» SUPPLIED MATERIAL:
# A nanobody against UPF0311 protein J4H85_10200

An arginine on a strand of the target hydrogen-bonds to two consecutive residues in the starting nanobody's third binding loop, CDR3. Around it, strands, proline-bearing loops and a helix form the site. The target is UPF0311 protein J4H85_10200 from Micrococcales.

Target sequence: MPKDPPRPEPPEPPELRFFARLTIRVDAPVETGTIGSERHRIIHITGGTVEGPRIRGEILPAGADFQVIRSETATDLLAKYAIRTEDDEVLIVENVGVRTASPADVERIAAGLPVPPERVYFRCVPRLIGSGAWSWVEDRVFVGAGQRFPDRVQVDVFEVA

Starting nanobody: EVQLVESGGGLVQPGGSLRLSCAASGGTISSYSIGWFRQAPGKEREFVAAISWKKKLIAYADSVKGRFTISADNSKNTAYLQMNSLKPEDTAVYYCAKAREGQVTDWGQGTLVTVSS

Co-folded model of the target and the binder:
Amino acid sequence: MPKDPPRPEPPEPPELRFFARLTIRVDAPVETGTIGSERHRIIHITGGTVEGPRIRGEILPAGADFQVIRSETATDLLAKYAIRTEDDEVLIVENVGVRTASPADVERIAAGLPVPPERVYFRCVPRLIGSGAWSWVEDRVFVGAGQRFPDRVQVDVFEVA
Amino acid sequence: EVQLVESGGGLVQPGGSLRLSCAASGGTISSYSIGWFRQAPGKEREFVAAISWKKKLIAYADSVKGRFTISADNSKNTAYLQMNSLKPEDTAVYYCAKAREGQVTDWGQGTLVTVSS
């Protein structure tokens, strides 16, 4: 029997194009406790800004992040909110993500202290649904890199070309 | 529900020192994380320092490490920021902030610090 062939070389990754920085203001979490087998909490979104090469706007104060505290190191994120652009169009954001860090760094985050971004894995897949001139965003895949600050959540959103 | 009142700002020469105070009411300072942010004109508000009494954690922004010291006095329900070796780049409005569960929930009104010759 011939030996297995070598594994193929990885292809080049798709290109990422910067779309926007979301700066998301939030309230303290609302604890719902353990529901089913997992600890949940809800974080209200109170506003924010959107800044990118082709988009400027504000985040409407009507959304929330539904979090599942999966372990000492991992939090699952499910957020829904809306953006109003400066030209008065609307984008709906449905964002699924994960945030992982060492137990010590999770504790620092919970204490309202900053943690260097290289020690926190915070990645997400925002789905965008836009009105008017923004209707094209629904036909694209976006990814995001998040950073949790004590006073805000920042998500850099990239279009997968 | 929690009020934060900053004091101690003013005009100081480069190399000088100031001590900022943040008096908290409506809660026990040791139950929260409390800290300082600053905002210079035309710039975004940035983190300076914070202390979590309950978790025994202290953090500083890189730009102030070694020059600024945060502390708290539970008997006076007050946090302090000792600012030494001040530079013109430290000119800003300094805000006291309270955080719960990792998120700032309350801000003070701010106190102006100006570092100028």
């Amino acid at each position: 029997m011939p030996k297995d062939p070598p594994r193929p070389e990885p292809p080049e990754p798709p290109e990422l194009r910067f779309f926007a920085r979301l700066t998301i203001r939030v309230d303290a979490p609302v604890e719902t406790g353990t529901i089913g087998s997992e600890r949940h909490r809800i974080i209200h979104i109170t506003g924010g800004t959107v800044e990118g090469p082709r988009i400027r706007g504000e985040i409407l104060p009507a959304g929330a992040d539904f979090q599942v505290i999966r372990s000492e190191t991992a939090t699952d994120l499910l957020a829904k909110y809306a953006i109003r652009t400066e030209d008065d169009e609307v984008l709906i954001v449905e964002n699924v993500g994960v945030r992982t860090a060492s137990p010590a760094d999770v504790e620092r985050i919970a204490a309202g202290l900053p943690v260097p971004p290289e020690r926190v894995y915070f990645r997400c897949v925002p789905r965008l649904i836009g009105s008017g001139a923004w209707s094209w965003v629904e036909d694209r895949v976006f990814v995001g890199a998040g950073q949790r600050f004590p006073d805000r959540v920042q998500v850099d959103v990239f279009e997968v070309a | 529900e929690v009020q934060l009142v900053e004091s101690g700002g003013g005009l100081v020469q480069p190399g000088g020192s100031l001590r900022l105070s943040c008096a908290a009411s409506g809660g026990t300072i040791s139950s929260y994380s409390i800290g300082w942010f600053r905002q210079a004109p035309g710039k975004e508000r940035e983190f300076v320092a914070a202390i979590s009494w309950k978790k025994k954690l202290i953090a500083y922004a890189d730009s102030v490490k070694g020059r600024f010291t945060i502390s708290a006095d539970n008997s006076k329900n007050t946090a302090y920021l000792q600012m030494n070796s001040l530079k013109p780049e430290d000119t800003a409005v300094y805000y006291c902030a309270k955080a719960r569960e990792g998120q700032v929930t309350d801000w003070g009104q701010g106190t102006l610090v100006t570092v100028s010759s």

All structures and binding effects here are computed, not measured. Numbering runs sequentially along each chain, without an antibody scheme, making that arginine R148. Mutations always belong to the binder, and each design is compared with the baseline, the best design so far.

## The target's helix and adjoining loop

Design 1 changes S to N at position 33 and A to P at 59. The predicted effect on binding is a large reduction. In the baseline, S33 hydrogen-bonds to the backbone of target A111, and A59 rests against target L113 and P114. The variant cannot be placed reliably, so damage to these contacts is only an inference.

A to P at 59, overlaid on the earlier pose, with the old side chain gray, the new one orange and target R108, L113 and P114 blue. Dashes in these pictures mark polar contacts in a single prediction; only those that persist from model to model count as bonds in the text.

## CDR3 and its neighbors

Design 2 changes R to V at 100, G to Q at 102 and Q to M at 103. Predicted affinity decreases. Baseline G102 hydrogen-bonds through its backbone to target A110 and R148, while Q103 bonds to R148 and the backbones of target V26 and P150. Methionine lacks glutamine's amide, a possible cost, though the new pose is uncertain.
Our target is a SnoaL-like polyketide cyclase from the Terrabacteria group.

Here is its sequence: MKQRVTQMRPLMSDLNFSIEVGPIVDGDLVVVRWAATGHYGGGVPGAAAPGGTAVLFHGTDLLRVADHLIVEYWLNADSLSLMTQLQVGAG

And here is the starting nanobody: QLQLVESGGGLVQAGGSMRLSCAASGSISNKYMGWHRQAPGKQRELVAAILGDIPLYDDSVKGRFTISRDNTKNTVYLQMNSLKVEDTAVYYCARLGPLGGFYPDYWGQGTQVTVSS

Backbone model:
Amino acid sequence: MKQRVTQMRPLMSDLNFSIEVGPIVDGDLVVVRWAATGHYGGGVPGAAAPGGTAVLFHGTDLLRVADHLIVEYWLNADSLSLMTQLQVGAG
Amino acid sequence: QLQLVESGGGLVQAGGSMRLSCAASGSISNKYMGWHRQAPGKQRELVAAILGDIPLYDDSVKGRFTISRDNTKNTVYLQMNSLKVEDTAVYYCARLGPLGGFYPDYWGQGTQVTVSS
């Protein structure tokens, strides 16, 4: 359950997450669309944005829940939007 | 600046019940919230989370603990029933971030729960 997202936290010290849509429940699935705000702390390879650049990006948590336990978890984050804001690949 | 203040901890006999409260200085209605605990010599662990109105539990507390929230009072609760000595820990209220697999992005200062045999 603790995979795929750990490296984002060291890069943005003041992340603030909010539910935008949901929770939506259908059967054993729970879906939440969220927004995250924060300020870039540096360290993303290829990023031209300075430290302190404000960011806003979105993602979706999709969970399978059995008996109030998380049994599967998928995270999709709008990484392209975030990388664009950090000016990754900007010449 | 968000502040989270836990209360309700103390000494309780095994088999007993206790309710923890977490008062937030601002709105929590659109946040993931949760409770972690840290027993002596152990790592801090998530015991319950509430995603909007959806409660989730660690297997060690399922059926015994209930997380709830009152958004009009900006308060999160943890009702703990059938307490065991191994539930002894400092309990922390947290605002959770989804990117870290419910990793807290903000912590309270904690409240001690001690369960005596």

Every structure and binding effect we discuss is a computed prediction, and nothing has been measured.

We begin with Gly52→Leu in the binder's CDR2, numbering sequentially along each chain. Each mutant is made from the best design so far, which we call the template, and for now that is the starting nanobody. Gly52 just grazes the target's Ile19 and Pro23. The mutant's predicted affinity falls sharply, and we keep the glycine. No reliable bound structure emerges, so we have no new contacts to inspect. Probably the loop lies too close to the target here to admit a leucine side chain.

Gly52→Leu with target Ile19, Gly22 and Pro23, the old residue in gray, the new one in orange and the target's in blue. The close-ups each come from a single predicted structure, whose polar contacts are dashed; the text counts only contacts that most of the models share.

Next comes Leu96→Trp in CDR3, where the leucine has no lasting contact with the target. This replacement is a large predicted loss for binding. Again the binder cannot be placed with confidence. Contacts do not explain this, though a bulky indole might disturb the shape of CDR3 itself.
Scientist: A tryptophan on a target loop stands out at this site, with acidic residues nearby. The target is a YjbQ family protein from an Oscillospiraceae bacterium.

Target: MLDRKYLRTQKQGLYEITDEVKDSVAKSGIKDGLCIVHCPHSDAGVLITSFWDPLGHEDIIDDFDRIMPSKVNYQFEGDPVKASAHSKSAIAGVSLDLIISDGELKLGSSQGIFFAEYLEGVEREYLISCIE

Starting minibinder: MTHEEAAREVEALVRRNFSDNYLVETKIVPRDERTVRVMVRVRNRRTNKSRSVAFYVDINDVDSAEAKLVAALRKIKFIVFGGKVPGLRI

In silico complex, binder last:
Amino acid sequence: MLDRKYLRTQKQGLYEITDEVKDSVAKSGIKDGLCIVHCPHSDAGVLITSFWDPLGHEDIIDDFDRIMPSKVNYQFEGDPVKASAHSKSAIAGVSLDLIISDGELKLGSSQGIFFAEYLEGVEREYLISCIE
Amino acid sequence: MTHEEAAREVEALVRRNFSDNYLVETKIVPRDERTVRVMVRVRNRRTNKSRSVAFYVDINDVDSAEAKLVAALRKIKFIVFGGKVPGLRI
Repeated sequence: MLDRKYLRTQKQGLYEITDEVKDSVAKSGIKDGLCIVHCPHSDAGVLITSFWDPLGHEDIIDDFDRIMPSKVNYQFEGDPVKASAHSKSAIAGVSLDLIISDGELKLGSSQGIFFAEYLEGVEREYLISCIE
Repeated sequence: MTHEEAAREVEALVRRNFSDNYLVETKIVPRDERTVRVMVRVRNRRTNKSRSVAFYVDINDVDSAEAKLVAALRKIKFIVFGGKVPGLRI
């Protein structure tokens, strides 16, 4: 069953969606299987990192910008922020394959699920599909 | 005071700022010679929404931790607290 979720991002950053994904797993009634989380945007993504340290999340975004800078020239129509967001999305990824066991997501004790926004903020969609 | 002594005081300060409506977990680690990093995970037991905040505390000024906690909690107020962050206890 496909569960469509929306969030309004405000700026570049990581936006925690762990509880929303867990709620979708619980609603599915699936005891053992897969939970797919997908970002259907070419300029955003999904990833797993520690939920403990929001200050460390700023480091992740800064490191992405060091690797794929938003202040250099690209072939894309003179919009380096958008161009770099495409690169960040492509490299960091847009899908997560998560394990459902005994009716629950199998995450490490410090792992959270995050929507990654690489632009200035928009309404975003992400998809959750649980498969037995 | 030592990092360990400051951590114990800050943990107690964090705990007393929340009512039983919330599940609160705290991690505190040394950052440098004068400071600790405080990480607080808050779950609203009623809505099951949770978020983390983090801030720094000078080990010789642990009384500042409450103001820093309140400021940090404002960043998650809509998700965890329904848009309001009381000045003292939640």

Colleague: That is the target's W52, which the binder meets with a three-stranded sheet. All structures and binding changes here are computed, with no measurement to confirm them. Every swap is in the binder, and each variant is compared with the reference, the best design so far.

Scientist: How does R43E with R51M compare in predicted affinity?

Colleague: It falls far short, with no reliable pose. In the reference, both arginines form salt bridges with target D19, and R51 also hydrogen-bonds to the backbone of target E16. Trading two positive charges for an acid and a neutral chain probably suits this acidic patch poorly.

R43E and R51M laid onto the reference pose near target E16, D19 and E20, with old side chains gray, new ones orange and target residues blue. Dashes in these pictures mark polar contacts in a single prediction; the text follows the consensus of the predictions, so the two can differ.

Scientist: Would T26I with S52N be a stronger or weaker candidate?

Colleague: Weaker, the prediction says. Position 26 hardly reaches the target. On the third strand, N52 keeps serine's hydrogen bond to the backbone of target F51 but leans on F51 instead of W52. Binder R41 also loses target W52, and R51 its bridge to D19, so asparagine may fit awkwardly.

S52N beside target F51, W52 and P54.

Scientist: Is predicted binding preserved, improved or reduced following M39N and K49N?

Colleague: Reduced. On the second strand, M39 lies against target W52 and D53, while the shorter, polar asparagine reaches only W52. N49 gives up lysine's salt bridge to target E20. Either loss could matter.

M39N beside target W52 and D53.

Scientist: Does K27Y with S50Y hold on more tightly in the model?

» WHAT IS BEING ASKED: From the data above, copy each line that holds "Dashes".

» RESULT OF THE EXERCISE:
A to P at 59, overlaid on the earlier pose, with the old side chain gray, the new one orange and target R108, L113 and P114 blue. Dashes in these pictures mark polar contacts in a single prediction; only those that persist from model to model count as bonds in the text.
R43E and R51M laid onto the reference pose near target E16, D19 and E20, with old side chains gray, new ones orange and target residues blue. Dashes in these pictures mark polar contacts in a single prediction; the text follows the consensus of the predictions, so the two can differ.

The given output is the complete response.